In May 2016, the Ontario government passed legislation establishing a cap-and-trade program. Cap-and-trade in Ontario is ultimately intended to be linked with similar cap-and-trade regimes adopted by other member jurisdictions in the Western Climate Initiative. The first four-year compliance period begins on January 1, 2017. Subsequent compliance periods will be three years in duration. Corporations that emit 25,000 tonnes or more of GHGs are required to participate. Participants will only be able to emit the amount of GHGs permitted by their emission allowances. As in Québec, free allowances will be available to mandatory participants, but the number of available free allowances will decrease over time. In fall 2016, the provincial government is expected to release a draft carbon offset regulation detailing eligible carbon offset protocols. It is also expected that, beginning in 2017, cap-and-trade participants will be able to use offset credits in place of emission allowances up to a set limit.

In 2016, Alberta developed a new strategy on climate change based on recommendations put forward by the Climate Change Advisory Panel. The final strategy will focus on four keys areas:

Phasing out emissions from coal-generated electricity and developing more renewable energy

Implementing a new carbon price on GHG emissions

Legislating an oil sands emission limit

Employing a new methane emission reduction plan

3. Municipal measures

Municipalities may regulate activities through legislation, including sewer-use bylaws, noise bylaws and property-standards bylaws. In addition, municipalities in Ontario and Québec integrate environmental approvals with planning approvals.

Some municipalities require comprehensive environmental site investigations and public notification prior to issuing certain permits. For example, before issuing a planning approval or building permit, a municipality may require verification of contamination for the subject property, and may impose a remedial plan plus financial assurance as conditions of approval. In Québec, a municipality cannot issue a construction permit or approve a subdivision of land where the land in question is listed in the municipal registry of contaminated lands — unless the project or subdivision is consistent with an approved rehabilitation plan.

4. Common law and civil law

Common law causes of action relating to environmental matters include nuisance, negligence, strict liability and trespass. Although judicial decisions may vary, the common law principles generally apply to every common law jurisdiction in Canada.
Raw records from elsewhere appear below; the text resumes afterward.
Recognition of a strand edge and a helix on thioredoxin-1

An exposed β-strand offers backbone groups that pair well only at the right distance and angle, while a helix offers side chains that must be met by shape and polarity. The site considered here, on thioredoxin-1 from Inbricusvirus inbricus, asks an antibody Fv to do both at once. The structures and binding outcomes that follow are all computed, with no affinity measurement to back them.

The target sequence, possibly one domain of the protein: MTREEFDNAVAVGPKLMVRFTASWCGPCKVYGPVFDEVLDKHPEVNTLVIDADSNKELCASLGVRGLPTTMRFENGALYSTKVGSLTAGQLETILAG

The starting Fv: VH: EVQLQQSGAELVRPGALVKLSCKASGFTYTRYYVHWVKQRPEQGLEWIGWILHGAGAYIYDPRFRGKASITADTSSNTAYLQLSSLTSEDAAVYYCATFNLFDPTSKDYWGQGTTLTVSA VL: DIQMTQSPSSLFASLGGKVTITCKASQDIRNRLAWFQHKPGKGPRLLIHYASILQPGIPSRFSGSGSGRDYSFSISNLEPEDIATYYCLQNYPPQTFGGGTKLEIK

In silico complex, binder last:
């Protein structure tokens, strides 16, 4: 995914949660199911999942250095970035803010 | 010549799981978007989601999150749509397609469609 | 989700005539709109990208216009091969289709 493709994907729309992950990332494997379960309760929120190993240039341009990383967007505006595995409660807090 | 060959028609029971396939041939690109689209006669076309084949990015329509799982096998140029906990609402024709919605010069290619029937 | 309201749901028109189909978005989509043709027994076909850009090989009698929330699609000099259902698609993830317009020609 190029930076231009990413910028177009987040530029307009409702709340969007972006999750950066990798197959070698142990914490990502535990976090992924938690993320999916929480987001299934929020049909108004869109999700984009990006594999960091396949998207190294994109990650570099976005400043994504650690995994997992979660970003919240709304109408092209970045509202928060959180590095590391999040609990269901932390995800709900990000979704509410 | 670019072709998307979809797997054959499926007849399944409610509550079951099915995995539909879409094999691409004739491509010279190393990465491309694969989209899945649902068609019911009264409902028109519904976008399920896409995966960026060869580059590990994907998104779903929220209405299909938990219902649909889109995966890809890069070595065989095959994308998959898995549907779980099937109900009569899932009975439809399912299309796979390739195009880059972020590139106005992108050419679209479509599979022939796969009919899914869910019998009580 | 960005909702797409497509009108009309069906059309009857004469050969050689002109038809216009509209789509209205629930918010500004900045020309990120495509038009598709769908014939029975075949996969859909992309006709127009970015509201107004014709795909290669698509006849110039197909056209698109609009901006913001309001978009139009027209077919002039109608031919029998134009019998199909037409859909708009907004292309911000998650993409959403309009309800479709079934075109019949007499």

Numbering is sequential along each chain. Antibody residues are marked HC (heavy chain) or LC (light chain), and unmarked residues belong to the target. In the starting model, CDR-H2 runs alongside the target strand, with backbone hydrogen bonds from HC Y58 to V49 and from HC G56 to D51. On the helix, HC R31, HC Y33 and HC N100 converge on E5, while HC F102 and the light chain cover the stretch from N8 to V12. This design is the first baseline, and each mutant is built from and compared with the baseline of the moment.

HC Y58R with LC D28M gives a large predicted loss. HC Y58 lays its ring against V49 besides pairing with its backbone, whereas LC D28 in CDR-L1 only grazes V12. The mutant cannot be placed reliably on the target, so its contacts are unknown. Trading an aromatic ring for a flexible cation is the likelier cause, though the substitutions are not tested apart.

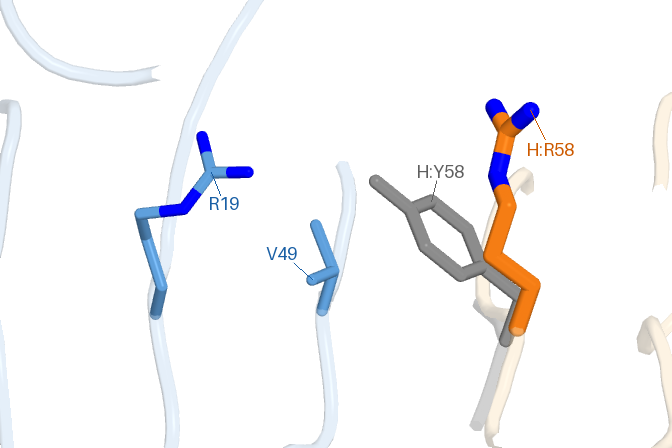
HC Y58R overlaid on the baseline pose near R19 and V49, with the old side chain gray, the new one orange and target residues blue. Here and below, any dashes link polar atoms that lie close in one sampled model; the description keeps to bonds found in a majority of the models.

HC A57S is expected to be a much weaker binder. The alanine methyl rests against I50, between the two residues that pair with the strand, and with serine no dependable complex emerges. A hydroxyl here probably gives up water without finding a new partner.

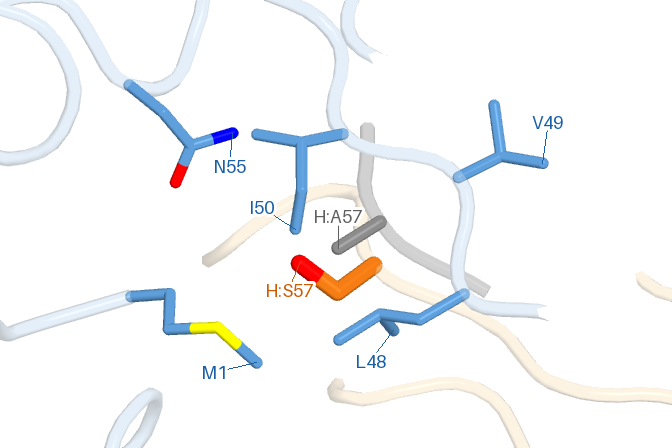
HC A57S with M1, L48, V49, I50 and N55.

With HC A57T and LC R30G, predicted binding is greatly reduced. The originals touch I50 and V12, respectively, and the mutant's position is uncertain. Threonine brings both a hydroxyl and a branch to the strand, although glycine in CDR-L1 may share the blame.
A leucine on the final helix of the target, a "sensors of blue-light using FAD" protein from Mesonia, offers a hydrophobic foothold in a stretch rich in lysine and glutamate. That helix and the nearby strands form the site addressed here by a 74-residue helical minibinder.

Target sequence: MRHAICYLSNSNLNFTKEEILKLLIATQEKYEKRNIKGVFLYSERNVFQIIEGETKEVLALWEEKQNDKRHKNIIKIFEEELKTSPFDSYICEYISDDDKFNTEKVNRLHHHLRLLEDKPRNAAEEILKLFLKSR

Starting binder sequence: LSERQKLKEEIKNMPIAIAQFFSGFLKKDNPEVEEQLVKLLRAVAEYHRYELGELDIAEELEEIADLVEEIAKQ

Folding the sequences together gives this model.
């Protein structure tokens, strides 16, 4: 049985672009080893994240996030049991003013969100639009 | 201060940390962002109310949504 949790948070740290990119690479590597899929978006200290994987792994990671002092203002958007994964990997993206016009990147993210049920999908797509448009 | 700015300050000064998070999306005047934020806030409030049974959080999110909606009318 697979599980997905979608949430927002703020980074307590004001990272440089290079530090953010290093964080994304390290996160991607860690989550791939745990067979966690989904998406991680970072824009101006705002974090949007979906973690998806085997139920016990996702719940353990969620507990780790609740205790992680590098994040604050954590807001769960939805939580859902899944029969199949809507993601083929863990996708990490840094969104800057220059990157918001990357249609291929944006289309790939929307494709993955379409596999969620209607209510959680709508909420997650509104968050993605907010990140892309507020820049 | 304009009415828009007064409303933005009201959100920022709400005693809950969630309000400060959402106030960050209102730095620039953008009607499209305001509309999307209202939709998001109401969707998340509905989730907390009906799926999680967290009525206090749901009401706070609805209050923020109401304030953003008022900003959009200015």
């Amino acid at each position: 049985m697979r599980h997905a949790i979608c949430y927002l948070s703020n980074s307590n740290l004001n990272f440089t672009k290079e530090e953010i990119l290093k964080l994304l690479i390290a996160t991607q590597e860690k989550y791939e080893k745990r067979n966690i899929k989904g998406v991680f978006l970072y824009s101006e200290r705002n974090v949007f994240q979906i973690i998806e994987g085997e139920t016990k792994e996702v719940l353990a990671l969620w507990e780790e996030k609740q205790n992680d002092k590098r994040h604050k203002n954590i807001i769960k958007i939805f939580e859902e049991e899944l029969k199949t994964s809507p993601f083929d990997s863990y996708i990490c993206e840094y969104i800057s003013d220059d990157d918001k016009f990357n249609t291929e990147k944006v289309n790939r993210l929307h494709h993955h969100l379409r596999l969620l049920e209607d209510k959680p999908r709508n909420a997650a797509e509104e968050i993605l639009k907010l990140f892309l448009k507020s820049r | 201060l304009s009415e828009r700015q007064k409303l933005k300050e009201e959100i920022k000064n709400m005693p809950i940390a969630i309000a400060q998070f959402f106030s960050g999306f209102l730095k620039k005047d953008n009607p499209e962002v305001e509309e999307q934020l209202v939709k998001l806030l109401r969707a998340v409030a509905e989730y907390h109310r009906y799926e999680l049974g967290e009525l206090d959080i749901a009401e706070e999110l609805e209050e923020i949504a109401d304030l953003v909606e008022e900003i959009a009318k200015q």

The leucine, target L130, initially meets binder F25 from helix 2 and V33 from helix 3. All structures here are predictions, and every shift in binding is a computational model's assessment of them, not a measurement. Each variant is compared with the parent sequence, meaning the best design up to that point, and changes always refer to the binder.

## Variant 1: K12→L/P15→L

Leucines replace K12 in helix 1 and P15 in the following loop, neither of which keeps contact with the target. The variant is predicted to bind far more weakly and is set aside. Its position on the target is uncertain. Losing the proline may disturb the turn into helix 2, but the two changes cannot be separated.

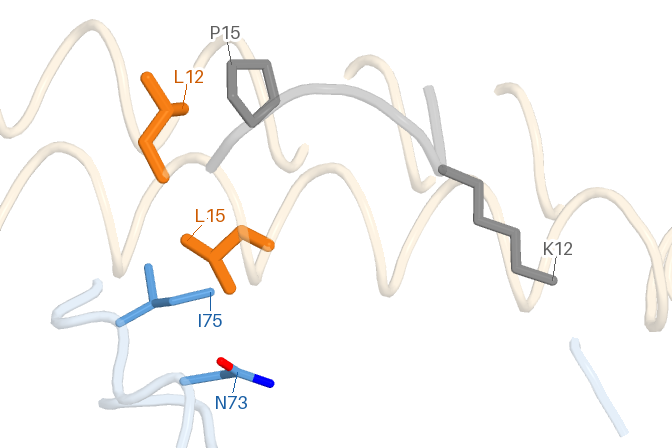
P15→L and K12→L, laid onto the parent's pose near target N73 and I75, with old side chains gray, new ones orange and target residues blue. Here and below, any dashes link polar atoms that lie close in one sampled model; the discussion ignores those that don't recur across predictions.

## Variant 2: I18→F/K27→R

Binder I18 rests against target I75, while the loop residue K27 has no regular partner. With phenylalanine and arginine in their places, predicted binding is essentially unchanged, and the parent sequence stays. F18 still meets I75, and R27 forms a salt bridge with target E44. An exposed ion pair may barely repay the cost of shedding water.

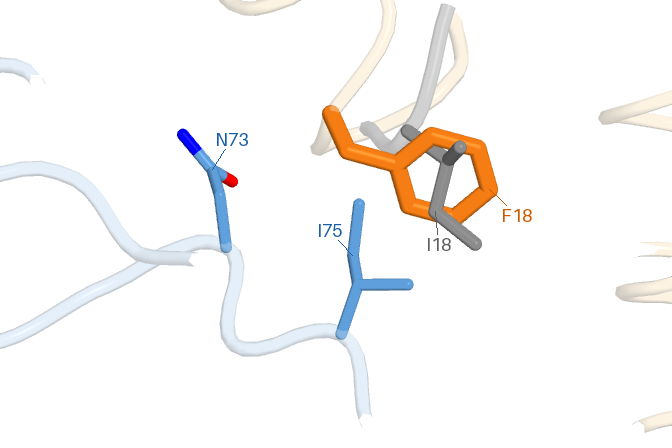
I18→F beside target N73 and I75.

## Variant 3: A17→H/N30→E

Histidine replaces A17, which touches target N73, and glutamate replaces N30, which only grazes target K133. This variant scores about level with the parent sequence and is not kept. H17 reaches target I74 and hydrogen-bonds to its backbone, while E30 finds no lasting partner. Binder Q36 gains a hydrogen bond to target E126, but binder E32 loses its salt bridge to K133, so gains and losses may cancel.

In Québec, which is a civil law jurisdiction, contractual and extra-contractual disputes are governed by the Civil Code of Québec. Additional opportunities for litigation exist through class-action legislation in specific provinces and through specific provisions within certain provincial legislation.

The content of this article is intended to provide a general guide to the subject matter. Specialist advice should be sought about your specific circumstances.